The first part of the answer is explained by what you are doing here:
db.questions.find()
Now that part alone basically says that you are asking to retrieve every document in your questions collection. So we can see what you are trying to do is exactly that, as you want to update that content into your participants collection, particularly the document _id for the "question". But here, by definition of getting all documents, no index will be used.
So what you are doing is looping every document in the questions, then asking with your update operation to match the participants record with data from the "question". And what that means is you are pulling "over the wire" all of your 95K documents and sending back "over the wire" your update operation, 95K times. This is not happening on the server and there is network traffic between your application and your MongoDB.

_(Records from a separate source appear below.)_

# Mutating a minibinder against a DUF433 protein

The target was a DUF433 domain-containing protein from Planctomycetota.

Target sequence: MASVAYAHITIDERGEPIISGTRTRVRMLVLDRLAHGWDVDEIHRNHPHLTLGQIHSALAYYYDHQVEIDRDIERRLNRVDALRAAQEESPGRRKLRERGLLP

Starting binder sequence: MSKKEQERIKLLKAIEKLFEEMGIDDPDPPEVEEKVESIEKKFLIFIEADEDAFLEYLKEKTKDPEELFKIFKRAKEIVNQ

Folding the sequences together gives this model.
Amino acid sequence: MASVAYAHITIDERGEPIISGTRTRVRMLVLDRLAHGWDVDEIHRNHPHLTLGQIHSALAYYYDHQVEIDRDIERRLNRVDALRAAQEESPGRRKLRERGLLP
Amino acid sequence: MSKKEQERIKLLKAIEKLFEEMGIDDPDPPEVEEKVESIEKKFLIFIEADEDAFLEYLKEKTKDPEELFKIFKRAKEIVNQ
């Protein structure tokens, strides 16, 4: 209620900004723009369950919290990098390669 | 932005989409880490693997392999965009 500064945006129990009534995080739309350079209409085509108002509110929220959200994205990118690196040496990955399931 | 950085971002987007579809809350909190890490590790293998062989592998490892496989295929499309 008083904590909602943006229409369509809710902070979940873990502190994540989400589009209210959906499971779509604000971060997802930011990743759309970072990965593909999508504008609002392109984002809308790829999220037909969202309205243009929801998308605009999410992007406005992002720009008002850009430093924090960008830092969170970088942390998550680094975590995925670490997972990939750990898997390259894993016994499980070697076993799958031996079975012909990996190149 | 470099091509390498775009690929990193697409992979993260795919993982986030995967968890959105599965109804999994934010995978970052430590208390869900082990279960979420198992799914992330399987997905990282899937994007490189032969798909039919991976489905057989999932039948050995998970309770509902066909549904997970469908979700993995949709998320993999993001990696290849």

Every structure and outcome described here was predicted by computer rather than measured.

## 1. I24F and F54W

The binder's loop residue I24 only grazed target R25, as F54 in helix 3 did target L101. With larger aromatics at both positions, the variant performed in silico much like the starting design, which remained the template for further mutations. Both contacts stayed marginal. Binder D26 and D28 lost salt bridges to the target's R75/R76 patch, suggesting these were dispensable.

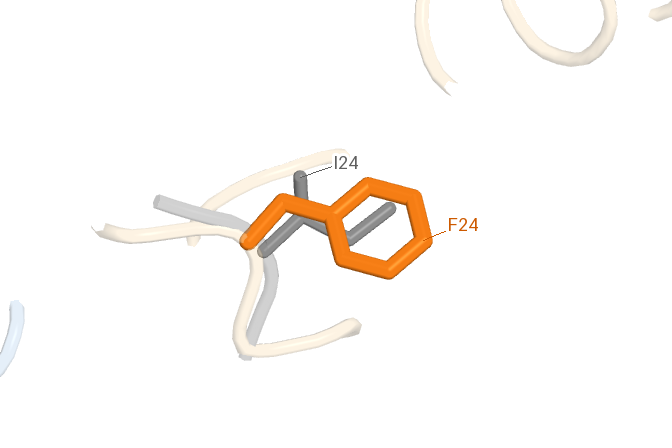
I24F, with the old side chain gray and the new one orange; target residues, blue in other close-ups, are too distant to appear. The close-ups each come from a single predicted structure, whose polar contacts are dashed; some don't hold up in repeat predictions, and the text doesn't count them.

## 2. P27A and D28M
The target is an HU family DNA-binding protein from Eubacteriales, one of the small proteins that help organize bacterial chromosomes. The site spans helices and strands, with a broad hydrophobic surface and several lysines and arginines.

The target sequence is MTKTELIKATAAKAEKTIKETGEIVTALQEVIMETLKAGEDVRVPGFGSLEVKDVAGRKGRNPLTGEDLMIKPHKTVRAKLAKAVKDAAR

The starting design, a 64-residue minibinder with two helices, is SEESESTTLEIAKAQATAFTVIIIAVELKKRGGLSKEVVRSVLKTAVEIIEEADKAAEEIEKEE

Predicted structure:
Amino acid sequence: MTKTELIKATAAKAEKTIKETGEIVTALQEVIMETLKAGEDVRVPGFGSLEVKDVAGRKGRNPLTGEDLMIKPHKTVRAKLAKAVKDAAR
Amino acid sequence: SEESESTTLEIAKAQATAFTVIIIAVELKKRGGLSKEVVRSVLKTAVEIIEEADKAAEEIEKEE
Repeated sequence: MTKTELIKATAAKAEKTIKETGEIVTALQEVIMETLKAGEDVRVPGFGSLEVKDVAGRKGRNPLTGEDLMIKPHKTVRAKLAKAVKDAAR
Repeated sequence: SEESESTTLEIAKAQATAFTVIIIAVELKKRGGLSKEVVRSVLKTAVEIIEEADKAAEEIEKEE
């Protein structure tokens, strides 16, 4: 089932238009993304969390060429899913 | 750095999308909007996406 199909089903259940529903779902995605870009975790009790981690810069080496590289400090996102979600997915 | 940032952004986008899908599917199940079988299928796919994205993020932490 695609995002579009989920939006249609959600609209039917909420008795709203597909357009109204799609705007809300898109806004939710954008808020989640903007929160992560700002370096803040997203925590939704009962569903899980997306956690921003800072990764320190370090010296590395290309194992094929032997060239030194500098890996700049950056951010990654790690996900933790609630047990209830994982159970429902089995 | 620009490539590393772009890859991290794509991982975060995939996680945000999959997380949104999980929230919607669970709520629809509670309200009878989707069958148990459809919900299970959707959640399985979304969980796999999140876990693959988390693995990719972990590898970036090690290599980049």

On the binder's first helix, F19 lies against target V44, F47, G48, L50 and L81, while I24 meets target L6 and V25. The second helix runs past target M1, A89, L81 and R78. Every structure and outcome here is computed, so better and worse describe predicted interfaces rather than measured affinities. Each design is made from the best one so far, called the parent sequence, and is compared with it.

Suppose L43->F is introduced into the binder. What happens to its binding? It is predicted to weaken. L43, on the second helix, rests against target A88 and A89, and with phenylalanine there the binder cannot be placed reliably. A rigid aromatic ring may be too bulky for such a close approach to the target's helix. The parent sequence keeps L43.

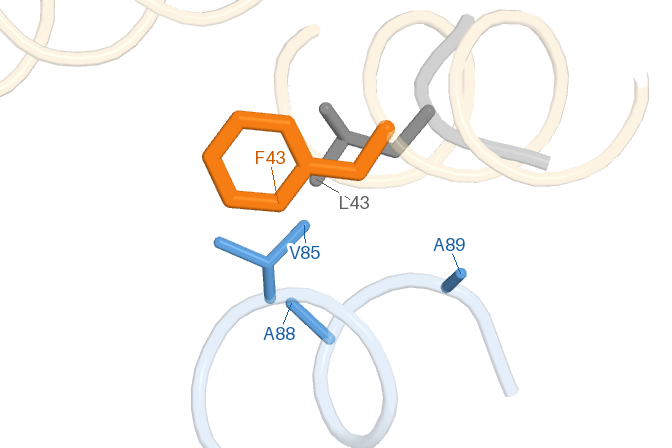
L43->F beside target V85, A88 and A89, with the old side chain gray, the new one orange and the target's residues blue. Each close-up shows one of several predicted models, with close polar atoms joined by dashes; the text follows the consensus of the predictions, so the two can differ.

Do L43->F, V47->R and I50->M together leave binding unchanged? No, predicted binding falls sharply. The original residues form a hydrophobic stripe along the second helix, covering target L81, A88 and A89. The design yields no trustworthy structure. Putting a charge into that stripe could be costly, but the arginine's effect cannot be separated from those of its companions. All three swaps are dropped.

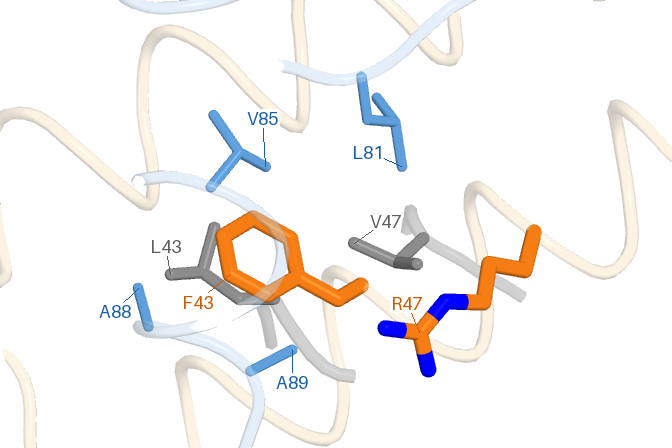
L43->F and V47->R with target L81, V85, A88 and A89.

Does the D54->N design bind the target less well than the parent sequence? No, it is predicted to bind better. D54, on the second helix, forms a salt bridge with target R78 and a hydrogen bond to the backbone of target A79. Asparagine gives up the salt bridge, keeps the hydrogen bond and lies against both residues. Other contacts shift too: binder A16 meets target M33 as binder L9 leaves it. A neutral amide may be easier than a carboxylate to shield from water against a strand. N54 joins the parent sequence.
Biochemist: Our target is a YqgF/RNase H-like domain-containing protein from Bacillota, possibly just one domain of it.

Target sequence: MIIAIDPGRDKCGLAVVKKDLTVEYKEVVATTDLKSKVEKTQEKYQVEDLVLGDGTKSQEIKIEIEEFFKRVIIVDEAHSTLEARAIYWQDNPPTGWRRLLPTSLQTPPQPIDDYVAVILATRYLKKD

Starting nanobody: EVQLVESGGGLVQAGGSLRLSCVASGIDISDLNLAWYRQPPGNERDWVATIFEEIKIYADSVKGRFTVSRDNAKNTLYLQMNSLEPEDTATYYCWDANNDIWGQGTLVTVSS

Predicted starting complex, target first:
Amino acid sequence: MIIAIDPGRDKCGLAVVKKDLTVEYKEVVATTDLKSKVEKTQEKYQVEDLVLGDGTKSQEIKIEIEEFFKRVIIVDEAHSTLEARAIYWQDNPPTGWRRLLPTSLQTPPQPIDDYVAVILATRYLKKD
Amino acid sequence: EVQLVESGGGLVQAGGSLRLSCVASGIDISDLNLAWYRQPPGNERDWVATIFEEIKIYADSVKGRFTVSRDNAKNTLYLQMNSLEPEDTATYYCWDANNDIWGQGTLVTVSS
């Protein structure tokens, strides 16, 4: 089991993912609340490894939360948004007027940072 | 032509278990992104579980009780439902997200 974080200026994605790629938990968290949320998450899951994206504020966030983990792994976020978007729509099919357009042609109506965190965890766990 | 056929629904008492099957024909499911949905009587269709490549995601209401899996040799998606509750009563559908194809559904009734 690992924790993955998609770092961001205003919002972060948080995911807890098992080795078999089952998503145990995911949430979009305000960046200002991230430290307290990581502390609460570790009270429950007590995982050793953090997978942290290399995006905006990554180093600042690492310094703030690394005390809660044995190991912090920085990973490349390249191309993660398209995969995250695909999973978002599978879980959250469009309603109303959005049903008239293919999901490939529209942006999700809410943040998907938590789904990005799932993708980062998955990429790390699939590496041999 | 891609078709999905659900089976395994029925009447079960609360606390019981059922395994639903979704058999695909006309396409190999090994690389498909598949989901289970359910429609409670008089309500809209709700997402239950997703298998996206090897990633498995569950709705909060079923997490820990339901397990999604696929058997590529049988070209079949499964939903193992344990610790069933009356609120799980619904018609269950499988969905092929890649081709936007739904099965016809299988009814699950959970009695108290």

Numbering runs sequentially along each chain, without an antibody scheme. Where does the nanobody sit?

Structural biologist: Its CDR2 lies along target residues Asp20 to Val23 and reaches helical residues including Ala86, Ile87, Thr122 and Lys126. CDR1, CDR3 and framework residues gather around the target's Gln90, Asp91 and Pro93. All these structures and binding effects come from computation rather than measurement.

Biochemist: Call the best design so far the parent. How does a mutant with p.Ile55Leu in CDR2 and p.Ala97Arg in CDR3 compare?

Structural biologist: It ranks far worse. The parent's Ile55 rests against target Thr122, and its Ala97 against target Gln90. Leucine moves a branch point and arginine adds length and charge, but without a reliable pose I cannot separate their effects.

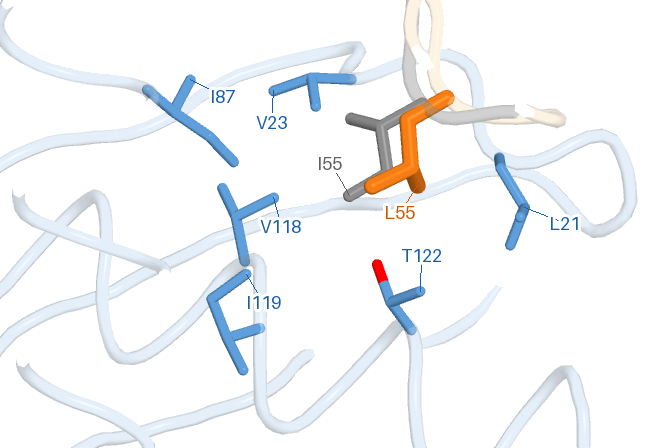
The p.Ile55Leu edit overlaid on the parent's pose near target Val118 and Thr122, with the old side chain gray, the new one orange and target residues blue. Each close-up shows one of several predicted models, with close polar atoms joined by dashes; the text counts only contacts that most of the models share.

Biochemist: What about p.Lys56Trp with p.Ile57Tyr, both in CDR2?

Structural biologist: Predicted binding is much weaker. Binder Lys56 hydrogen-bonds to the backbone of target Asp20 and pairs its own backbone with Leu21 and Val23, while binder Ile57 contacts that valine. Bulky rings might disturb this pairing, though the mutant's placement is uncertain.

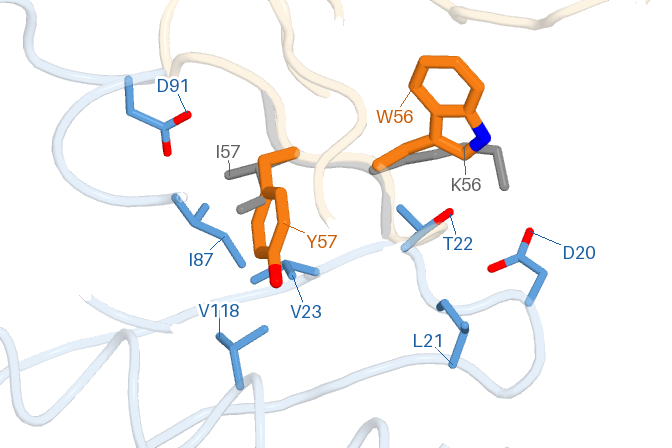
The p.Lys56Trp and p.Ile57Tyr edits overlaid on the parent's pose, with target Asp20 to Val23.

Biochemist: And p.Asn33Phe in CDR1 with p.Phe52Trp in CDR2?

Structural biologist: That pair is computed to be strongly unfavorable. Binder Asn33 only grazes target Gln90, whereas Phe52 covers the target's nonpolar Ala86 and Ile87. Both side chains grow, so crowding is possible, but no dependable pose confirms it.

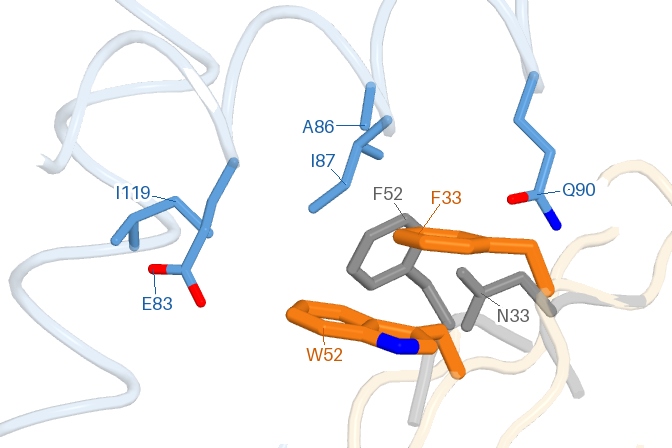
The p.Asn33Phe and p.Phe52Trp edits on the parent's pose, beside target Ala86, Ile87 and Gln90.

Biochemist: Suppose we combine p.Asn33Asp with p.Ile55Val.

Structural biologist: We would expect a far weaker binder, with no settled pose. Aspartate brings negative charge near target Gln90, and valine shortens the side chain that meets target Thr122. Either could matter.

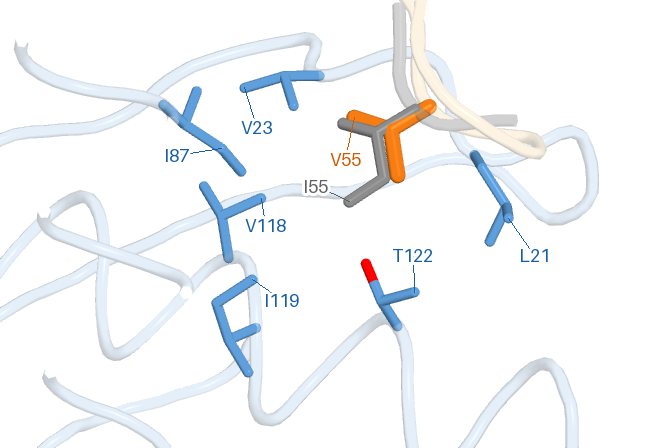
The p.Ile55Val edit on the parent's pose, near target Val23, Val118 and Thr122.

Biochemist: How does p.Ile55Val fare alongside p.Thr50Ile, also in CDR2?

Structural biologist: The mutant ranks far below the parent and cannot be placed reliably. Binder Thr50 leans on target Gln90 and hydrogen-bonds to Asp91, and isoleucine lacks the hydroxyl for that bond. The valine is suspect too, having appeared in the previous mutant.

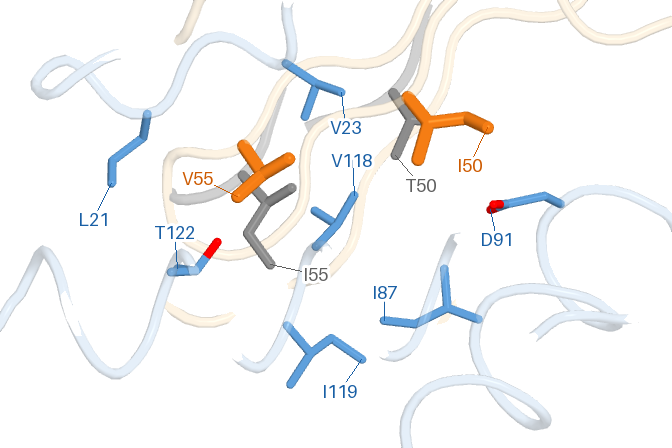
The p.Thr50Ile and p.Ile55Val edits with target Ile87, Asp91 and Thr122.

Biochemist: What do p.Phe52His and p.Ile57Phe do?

The index itself is not going to do much other than improve the search of each participants record, which is better than scanning and you should be getting the match. But that's not the part that taking the time, its the fetching of the questions that will be the largest issue. Also note that if you were updating
So if it's possible to run your update process on a machine that is as close as possible in networking terms to the MongoDB server then that is going to be your best performance improvement. You could also wind back your Write Concern if you want to be a little daring and/or can live with checking the integrity in another opertation, and that will reduce your network traffic and waiting for a response to the update (which is actually happening) if you put it in "fire and forget" mode.
Also see the guide if you are not sure of the concepts:
http://docs.mongodb.org/manual/core/write-concern/
In case anyone is interested I was able to take the run time of this update query from 20 minutes down to about a minute and a half by using projection when selecting the questions documents. Since I am only using the _id, id and sub_id fields I was able to do the following:
db.questions.find({},{_id: 1, id: 1, sub_id: 1}).forEach(function(doc){
....
Which drastically improved performance. Hope this helps someone!